Beyond that, the whole concept of pregnancy astonishes me, and I'm going to use this opportunity to compare it to something that's very tangentally related: the Creation/Evolution debate. Let me explain. The whole concept of pregnancy and birth amazes me, and I don't understand it at all. It makes no sense to me, none at all. Other methods of procreation are similar as far as I perceive them, but none of them is quite as bewildering to me as live birth. I studied it in middle school, high school, and probably at some point in college. I understand the basics of the science - the bits that I should understand given my level and type of education - but that just doesn't take me all the way. Does it not astonish anyone else that, following conception, a human being starts out as one cell, then a cluster of cells, then (in most cases) forms in a perfectly patterned process?

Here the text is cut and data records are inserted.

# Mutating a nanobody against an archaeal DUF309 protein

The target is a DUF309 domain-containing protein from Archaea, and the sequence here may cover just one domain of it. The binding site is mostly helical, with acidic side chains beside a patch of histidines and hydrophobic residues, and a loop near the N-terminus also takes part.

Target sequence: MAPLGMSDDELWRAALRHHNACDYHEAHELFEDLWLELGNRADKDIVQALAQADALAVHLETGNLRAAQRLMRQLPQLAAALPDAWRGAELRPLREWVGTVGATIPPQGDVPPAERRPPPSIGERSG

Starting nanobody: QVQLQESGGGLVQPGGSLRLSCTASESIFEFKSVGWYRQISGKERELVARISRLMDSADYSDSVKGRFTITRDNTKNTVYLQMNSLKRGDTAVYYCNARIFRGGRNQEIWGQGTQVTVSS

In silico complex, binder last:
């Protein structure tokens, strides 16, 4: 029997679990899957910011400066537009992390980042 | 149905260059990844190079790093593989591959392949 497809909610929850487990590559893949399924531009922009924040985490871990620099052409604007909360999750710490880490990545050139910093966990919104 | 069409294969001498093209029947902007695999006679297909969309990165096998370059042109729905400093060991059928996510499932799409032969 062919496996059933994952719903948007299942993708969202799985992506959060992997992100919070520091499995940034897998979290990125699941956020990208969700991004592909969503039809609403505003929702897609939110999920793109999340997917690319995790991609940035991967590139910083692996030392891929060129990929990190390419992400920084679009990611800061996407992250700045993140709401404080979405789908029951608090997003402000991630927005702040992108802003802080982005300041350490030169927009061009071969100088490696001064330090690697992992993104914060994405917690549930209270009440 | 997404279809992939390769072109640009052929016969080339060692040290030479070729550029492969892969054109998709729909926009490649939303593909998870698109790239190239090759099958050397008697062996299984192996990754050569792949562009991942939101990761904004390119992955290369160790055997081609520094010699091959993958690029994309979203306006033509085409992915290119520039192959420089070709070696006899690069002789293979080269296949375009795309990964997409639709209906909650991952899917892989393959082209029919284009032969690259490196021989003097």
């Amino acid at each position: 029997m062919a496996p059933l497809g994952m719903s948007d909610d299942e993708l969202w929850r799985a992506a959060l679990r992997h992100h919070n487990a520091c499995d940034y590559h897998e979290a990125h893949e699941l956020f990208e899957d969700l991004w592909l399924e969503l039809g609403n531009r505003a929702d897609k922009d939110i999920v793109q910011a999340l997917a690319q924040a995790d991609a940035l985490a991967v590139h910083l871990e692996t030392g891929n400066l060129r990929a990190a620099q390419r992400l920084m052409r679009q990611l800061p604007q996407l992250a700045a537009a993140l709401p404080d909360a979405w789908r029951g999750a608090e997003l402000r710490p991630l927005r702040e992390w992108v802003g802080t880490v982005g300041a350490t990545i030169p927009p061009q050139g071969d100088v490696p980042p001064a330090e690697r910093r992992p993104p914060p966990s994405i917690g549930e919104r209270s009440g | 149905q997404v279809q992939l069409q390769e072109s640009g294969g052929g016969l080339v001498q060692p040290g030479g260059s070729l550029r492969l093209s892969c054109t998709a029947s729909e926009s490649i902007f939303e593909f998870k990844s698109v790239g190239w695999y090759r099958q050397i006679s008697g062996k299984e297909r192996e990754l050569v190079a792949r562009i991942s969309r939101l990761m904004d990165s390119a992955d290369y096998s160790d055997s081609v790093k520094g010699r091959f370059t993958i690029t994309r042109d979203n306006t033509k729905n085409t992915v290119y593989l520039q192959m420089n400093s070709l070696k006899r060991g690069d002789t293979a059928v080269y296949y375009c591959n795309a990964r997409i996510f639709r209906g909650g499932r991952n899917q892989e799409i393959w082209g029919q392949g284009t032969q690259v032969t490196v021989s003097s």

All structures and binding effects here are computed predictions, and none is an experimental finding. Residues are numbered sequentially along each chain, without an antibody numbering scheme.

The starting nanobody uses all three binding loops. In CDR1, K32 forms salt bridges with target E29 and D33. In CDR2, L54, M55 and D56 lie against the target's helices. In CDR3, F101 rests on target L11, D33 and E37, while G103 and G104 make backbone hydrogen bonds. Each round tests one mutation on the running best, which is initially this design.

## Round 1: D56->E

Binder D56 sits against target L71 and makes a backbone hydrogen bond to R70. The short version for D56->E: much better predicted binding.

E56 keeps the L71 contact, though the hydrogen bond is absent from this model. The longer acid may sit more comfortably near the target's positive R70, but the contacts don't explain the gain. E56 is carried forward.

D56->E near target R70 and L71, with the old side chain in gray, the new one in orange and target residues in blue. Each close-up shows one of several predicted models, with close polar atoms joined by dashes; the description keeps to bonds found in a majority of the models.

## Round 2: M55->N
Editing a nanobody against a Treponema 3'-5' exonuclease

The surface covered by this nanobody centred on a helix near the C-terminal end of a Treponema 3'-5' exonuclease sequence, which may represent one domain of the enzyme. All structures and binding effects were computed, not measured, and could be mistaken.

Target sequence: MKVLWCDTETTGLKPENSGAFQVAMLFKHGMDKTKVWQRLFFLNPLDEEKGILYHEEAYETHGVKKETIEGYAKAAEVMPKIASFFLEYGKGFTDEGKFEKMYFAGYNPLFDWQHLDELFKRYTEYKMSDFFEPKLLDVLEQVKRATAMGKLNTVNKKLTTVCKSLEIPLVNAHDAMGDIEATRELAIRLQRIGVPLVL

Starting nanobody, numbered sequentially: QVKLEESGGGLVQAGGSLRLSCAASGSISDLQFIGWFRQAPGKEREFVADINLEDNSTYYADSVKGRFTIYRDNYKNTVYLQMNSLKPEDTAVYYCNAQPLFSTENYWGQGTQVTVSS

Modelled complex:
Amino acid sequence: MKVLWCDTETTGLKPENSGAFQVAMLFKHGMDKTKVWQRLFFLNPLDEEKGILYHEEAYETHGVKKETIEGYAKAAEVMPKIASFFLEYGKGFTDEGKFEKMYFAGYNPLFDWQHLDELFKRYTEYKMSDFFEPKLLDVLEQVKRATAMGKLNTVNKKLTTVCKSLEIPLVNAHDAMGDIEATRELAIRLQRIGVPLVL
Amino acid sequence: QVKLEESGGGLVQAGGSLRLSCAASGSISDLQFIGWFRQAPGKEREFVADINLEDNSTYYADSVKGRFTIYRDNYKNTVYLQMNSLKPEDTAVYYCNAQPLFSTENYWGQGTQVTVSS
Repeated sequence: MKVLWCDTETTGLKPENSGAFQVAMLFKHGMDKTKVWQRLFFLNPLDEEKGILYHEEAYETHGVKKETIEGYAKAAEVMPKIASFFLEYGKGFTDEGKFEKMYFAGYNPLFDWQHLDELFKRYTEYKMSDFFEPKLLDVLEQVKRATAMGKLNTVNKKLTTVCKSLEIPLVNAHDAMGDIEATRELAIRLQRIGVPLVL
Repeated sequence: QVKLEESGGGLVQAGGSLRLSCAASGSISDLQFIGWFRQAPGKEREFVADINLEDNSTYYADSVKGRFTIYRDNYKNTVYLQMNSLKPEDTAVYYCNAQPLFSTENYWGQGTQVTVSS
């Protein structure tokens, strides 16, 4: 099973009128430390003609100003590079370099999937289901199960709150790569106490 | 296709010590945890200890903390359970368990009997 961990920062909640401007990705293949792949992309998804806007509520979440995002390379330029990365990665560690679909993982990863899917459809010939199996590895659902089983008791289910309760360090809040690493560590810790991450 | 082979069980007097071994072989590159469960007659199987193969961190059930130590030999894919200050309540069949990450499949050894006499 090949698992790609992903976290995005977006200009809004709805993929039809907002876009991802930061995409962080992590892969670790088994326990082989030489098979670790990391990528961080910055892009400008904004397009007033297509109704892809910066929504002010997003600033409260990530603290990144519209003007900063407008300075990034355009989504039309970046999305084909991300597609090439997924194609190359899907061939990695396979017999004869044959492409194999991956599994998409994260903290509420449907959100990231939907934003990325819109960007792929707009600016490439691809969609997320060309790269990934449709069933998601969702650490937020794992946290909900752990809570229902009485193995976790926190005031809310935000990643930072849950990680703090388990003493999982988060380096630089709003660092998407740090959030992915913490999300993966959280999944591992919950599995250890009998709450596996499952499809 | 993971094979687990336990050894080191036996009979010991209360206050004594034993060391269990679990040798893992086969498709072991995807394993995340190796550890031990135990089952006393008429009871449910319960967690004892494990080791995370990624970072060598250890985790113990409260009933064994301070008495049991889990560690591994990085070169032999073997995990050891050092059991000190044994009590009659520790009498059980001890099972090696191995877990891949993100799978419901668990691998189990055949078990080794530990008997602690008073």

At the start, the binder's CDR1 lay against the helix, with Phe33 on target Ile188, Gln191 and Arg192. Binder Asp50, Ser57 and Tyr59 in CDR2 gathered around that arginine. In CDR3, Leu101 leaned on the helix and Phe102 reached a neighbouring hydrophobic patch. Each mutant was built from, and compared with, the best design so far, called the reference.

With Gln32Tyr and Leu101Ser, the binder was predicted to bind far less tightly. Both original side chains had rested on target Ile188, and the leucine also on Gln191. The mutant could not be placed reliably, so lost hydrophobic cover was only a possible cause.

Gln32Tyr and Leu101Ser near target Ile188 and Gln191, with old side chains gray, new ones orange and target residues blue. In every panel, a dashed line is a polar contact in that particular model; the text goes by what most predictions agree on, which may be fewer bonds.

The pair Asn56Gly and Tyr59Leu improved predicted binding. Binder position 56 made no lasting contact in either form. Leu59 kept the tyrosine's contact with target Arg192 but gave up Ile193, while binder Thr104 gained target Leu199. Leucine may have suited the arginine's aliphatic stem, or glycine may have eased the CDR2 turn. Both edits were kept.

Does it not astonish anyone else that after months, this winds up being a tiny human person? Does it not astonish anyone else that this entire process happens within another human person? I think that most of us are so accustomed to this idea, which is one that we grow up with, that we don't stop to think about just how bizarre and amazing that is. A tiny cell, which is formed from the combination of two other cells that come from two entirely different people, spends the better part of a year inside a human person, and turns from a one-celled human person into a recognizable human person. When it's all ready, it violently emerges from that other human person that it was inside, and then it starts growing, to the point that within a matter of months, it's basically unrecognizable from what it was when it was born.

That's amazing. That's a miracle, in every possible sense of the word. And it also makes absolutely no sense to me. I can understand the science behind it, I can understand it from a completely factual and scientific and cognizant perspective, and yet, I can't fully comprehend it.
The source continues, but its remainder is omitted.